What are “Bond Characteristics”?
Bonds, which are a form of debt instrument, all have certain common characteristics – whether it be government bonds or corporate bonds. The most important common characteristics of a bond, relate to the bond issuer, maturity date, coupon, face value, bond price, and bond yield. Much like loans, a bond investor lends money to the issuer of the bond and the issuer promises to repay the amount at a specific date in the future – termed as the ‘maturity date’. Between the bond issue date and the maturity date, bond investors typically receive regular interest rate payments. However, bonds differ from loans, as they are easier to trade in and out of so the ownership of a bond can be sold. For most bonds, there is usually a relatively liquid secondary market.
This means that investors who lend money to the issuer of the bond, initially for a term of say 7 or 10 years in the primary market, can later decide to sell the bond to another investor in the secondary market on any business day and get their money back – even if the maturity date has not been reached.
Key Learning Points
- The most important common characteristics of a bond, relate to the bond issuer, maturity date, coupon, face value, bond price, and bond yield
- Bonds, unlike bank loans, are tradeable
Bond Characteristics – Most Common Ones
A bond is a contractual agreement between the issuer of the bond and its bondholders. The most important common characteristics vis-à-vis all bonds refer to the bond issuer, maturity date, coupon, face value, bond price, and bond yield. These common characteristics of bonds determine the scheduled cash flows of a bond. Consequently, they are the main determinants of an investor’s expected return and actual return.

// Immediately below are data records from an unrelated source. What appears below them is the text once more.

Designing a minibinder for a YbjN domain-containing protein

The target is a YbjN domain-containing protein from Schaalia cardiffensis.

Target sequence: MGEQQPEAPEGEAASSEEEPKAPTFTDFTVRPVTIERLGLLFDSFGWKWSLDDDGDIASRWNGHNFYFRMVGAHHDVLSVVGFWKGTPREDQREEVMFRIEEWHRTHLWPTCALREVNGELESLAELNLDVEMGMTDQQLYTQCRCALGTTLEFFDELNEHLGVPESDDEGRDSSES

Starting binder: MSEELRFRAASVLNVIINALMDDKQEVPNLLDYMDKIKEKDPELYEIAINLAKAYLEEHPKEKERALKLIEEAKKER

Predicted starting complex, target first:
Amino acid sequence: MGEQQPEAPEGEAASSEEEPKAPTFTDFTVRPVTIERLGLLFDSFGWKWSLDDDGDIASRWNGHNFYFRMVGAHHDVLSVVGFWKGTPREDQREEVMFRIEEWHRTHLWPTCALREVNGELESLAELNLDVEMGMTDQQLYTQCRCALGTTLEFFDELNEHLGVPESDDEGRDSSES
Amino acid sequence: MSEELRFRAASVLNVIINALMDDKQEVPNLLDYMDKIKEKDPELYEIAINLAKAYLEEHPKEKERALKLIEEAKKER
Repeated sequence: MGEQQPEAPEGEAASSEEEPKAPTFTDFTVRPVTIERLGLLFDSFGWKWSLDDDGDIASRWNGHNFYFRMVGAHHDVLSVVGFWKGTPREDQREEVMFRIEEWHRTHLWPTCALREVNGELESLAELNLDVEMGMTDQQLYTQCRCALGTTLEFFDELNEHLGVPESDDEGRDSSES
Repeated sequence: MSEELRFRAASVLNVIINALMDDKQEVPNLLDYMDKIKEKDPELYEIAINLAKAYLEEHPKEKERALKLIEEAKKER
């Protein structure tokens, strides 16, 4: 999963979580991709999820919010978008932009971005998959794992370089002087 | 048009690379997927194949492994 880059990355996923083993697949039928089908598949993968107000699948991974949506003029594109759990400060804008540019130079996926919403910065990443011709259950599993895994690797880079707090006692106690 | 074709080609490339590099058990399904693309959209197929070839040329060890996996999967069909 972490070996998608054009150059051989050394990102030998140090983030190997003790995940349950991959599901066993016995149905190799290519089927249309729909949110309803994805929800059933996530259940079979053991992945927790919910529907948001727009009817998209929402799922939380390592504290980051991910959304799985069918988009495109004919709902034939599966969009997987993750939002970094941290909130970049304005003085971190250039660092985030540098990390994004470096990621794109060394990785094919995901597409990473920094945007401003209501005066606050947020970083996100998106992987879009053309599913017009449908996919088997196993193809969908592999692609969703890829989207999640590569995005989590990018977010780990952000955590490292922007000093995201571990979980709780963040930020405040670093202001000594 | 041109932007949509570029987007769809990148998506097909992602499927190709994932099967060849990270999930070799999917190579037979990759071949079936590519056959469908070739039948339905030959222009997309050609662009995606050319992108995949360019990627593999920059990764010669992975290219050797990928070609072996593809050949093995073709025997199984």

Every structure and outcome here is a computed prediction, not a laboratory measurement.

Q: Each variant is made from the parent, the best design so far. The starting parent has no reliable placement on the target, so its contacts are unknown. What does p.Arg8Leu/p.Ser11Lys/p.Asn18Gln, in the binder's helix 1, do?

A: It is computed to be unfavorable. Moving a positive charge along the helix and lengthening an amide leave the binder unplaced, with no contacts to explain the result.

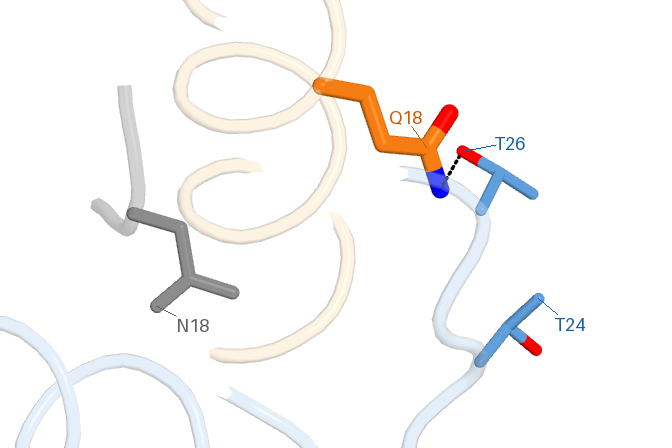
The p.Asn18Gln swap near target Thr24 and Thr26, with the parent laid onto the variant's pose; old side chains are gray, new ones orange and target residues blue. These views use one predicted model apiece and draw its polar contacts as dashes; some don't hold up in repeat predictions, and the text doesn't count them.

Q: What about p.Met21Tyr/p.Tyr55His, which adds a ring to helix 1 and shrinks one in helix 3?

Bond issuer: This is the entity or company seeking to borrow money from investors and is the entity or company that should repay the money borrowed. Therefore, the bond issuer determines the credit risk that investors will be exposed to. Sovereign governments, supranational organizations and corporate issuers amongst others can all issue bonds and are given credit ratings according to factors determined by the credit rating agencies. One issuer can have multiple credit ratings – these are attributed to each individual debt issue.

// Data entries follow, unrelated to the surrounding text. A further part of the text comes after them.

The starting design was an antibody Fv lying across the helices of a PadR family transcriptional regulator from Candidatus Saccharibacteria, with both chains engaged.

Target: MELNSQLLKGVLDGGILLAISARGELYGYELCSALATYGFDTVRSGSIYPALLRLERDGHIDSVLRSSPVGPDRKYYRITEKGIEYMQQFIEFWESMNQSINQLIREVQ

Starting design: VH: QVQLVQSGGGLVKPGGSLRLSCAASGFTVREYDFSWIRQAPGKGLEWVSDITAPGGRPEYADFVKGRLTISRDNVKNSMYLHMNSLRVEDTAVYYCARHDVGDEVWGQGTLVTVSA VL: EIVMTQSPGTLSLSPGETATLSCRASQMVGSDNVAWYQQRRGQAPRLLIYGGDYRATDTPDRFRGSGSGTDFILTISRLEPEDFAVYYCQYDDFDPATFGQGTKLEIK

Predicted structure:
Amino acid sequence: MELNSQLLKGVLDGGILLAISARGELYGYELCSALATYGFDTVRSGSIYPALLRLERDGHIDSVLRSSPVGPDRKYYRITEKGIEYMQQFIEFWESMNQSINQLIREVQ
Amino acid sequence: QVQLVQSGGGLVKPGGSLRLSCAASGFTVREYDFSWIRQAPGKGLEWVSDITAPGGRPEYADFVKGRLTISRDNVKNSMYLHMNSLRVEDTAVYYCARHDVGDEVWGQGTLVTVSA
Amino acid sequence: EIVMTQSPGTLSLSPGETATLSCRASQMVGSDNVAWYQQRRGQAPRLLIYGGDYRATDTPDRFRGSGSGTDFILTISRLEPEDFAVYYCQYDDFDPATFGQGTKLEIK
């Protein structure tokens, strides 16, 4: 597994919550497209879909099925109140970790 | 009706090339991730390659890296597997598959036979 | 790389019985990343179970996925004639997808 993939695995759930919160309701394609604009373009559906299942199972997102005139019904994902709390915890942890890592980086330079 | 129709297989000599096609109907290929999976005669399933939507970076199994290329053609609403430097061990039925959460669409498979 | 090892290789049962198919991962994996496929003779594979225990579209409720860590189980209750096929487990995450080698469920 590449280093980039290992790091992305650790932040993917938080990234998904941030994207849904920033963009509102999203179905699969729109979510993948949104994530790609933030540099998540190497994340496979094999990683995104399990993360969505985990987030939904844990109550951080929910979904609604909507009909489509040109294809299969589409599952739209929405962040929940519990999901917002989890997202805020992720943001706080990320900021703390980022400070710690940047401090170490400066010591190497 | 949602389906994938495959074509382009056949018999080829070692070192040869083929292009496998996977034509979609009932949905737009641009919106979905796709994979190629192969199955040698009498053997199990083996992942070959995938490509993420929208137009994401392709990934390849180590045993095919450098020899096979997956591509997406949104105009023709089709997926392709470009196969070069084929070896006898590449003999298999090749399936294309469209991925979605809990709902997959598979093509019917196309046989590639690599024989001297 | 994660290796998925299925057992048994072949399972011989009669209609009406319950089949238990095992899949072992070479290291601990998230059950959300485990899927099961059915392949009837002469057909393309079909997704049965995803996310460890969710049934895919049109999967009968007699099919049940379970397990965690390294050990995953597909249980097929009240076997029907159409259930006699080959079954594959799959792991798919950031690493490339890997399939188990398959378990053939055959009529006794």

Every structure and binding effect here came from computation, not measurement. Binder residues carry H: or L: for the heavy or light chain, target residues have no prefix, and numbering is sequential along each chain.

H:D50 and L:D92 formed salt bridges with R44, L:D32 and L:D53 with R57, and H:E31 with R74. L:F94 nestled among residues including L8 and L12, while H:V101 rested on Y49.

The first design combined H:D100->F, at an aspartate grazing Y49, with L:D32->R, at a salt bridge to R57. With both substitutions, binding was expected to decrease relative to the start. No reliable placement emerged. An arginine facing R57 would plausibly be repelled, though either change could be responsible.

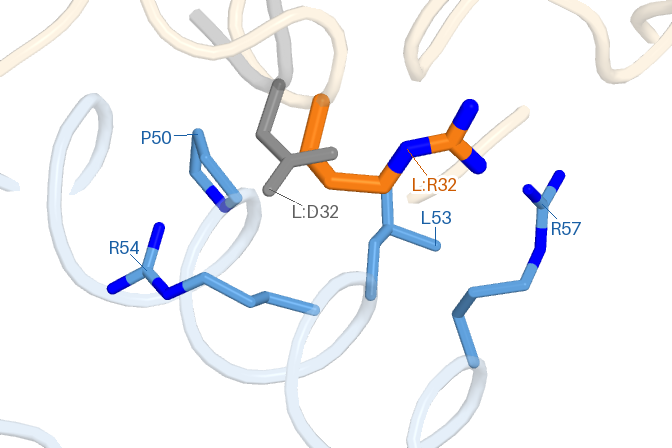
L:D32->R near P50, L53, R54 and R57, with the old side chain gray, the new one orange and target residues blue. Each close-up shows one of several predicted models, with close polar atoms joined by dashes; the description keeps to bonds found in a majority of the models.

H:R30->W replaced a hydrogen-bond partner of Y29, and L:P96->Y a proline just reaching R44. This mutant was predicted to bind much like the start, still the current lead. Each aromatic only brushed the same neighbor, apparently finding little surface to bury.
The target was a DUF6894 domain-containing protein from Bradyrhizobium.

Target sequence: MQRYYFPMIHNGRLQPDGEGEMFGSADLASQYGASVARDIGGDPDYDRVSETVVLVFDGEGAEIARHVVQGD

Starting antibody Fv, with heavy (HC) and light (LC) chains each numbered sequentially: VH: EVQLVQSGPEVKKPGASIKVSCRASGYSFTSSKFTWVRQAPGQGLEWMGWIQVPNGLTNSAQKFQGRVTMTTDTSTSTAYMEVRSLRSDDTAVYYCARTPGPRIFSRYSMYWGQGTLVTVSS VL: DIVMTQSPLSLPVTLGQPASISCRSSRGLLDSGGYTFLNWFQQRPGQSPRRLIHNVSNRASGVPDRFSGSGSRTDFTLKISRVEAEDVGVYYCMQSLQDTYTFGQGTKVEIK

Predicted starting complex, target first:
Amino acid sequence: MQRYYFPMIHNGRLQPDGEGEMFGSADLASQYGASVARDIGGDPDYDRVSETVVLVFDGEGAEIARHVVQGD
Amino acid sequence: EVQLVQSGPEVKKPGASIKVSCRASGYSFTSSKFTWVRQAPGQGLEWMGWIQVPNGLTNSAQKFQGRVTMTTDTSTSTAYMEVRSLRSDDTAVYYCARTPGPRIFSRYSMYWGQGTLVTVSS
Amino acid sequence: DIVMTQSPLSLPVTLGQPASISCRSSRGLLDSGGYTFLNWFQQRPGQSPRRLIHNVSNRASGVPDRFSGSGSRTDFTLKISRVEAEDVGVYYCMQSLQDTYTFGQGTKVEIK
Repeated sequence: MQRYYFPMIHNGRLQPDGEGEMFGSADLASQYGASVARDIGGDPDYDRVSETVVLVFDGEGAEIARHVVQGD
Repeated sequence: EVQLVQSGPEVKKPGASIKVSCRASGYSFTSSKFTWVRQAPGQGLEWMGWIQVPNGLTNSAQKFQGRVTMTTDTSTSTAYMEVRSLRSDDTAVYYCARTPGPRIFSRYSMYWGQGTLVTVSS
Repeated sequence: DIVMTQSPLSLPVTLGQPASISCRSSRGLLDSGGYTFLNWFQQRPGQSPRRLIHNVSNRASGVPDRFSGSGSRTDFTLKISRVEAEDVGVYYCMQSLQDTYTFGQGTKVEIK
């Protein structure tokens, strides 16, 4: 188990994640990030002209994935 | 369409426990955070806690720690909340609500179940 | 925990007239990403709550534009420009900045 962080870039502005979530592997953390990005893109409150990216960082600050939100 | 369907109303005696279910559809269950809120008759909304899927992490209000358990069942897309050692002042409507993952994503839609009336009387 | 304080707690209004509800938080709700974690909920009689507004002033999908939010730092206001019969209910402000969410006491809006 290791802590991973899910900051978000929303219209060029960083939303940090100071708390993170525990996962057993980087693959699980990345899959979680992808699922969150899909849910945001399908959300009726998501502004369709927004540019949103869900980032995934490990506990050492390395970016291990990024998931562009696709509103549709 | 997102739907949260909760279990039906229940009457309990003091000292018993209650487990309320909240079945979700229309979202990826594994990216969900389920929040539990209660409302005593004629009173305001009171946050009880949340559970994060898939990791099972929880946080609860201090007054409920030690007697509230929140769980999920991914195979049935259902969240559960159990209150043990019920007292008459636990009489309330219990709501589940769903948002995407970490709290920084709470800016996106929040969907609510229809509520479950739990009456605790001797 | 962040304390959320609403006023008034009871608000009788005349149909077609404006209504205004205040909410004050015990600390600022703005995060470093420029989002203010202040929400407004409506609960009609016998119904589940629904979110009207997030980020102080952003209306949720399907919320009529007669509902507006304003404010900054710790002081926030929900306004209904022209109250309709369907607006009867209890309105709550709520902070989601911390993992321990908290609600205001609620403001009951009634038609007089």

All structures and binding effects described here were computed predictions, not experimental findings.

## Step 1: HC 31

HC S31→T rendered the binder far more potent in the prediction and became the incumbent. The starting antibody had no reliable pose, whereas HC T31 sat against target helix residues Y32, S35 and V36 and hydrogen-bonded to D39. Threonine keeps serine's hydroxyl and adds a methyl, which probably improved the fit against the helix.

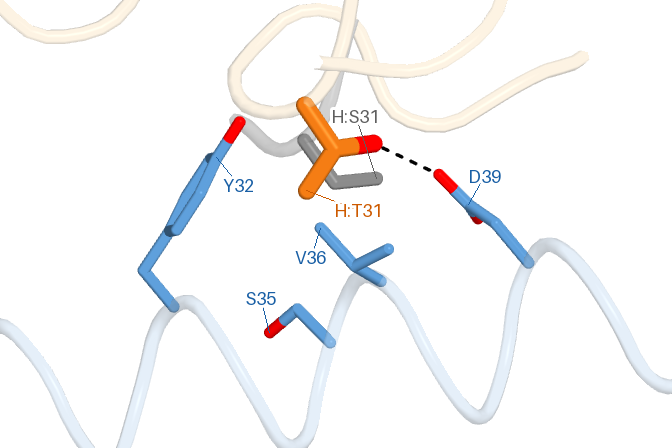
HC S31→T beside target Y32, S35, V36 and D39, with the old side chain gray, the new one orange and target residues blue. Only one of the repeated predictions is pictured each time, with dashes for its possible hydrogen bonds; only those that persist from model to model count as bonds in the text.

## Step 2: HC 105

Maturity date: This is the date at which the bond will be redeemed i.e. when the outstanding principal amount is repaid back to the investor. Maturities of bonds can range from overnight to 30 years or more.

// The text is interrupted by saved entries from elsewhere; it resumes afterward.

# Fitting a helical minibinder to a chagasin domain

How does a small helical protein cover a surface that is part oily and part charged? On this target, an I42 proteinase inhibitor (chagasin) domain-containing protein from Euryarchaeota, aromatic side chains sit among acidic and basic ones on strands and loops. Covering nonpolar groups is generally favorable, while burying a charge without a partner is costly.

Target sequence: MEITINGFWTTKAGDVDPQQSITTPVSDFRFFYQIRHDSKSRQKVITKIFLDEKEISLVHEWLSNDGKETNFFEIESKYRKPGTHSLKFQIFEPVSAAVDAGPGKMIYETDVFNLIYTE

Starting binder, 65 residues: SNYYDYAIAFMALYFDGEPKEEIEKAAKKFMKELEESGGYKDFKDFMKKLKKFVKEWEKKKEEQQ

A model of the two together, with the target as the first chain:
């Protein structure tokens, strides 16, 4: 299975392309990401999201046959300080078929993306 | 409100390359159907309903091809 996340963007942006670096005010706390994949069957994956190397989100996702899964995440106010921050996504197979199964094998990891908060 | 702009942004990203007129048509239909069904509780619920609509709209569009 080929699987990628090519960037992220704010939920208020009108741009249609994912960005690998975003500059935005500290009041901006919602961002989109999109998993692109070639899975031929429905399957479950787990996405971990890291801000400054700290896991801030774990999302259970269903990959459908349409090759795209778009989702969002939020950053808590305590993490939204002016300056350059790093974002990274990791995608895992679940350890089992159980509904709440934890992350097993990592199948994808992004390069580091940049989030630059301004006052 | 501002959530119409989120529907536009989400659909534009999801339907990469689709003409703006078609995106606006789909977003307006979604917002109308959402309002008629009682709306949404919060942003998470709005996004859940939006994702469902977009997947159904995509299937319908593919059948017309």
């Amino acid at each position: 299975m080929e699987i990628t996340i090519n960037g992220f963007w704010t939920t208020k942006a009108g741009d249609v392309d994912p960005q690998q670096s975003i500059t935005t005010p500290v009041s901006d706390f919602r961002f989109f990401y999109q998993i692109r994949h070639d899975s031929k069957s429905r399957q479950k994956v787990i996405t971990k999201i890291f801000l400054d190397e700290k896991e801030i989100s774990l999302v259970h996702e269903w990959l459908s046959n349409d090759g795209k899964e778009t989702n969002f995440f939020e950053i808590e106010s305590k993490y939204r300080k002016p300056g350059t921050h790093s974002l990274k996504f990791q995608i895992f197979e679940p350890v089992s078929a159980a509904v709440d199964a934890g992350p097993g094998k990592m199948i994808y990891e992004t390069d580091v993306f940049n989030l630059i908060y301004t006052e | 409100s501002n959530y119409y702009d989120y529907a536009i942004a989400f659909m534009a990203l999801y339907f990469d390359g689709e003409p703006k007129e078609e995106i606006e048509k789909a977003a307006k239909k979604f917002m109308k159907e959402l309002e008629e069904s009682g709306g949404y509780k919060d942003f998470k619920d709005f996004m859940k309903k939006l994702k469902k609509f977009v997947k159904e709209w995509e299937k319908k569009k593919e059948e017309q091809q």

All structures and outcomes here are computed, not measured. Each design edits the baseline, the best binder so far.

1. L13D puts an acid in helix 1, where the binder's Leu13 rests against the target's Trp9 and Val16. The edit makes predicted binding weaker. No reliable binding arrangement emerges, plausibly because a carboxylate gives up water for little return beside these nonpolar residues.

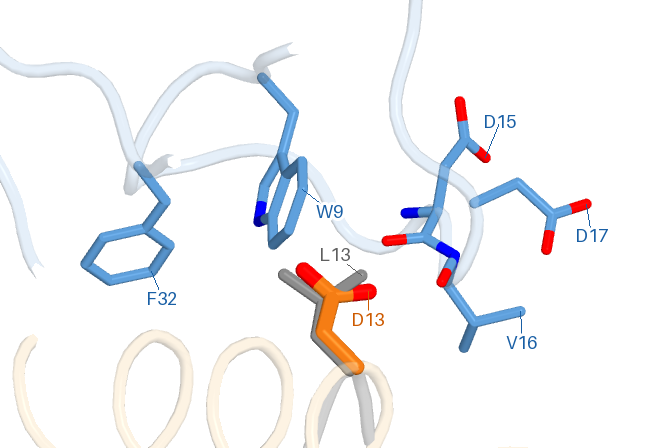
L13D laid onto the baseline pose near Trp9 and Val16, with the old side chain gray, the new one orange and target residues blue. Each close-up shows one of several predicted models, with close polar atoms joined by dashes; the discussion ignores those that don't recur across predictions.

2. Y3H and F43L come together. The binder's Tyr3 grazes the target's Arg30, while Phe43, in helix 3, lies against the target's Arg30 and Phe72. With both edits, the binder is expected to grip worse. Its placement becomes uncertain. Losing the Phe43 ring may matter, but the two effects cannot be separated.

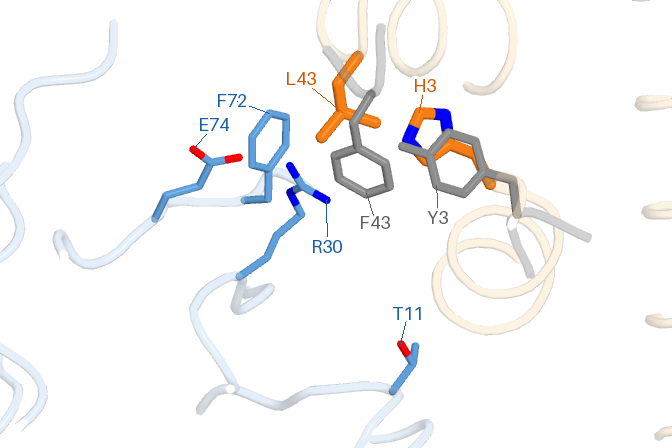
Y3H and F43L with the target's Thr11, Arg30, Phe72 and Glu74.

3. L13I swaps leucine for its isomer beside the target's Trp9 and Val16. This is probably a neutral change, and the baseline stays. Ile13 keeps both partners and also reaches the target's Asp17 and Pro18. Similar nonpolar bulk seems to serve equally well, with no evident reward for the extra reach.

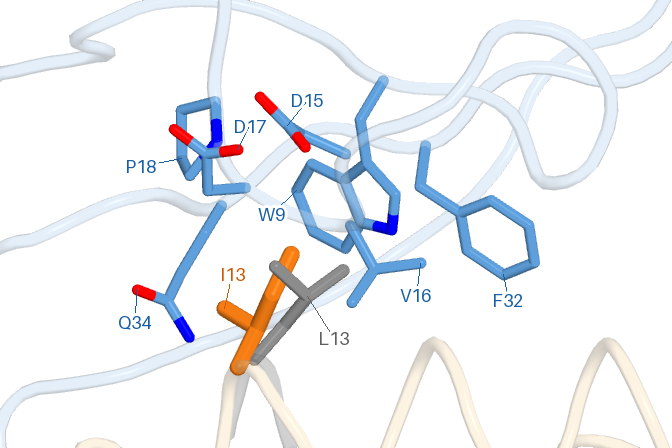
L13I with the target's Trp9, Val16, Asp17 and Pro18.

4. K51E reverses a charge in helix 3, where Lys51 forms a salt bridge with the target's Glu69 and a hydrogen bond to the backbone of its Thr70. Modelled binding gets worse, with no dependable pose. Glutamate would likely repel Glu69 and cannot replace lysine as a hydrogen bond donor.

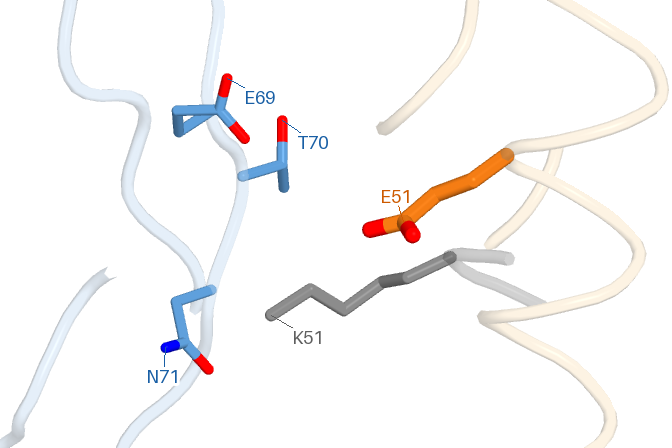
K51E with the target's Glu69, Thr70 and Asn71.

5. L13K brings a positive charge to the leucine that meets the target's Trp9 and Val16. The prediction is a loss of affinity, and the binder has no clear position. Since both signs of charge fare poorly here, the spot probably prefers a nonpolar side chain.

Coupon: This is the nominal rate of interest that an issuer agrees to pay to the bondholder each year until the maturity date. It is usually expressed as a percentage (%) of the face value of a bond and is almost always given as a per annum rate. For example, a bond with a coupon rate of 4% and a face value of $1,000, will pay an annual interest of $40.
Face Value (FV): This is also known as the notional or principal amount, which is the amount that will be repaid to the bondholder upon maturity. This is given as a currency amount, for example, $5 million.
Bond Price: The current market price of a bond is expressed as a percentage of face value. Bonds are tradable in the secondary market and the prices at which bonds can be bought and sold at are recorded in percentage terms. For example, a bond could have a price of 102%. Therefore, if a bond trades at a price of 102% and the investor buys a bond of $100 million face value, the current market price of the bond is $102 million.
Bond Yield: This refers to the returns an investor will derive by investing in a bond. It is calculated by dividing the annual coupon on a bond by its current market price.
Bond Yield = Annual Coupon Payment on a Bond / Bond Price
The annual coupon payment is computed by multiplying the face value of a bond with its coupon rate (%). Bond prices and bond yields have an inverse relationship. When the price of a bond goes up (down), the yield goes down (up).
Bond Yield, Example
Given below is an example of a bond that has a face value of $1,000. The coupon rate (annual) is 4%. Therefore, the annual coupon payment is $40. Now, assume that the current price of the bond is $960. Based on this information, the bond yield is now 4.2% – the yield depends entirely on the annual coupon and the price of the bond. It ignores the frequency of payment, redemption value at maturity, and the time value of money.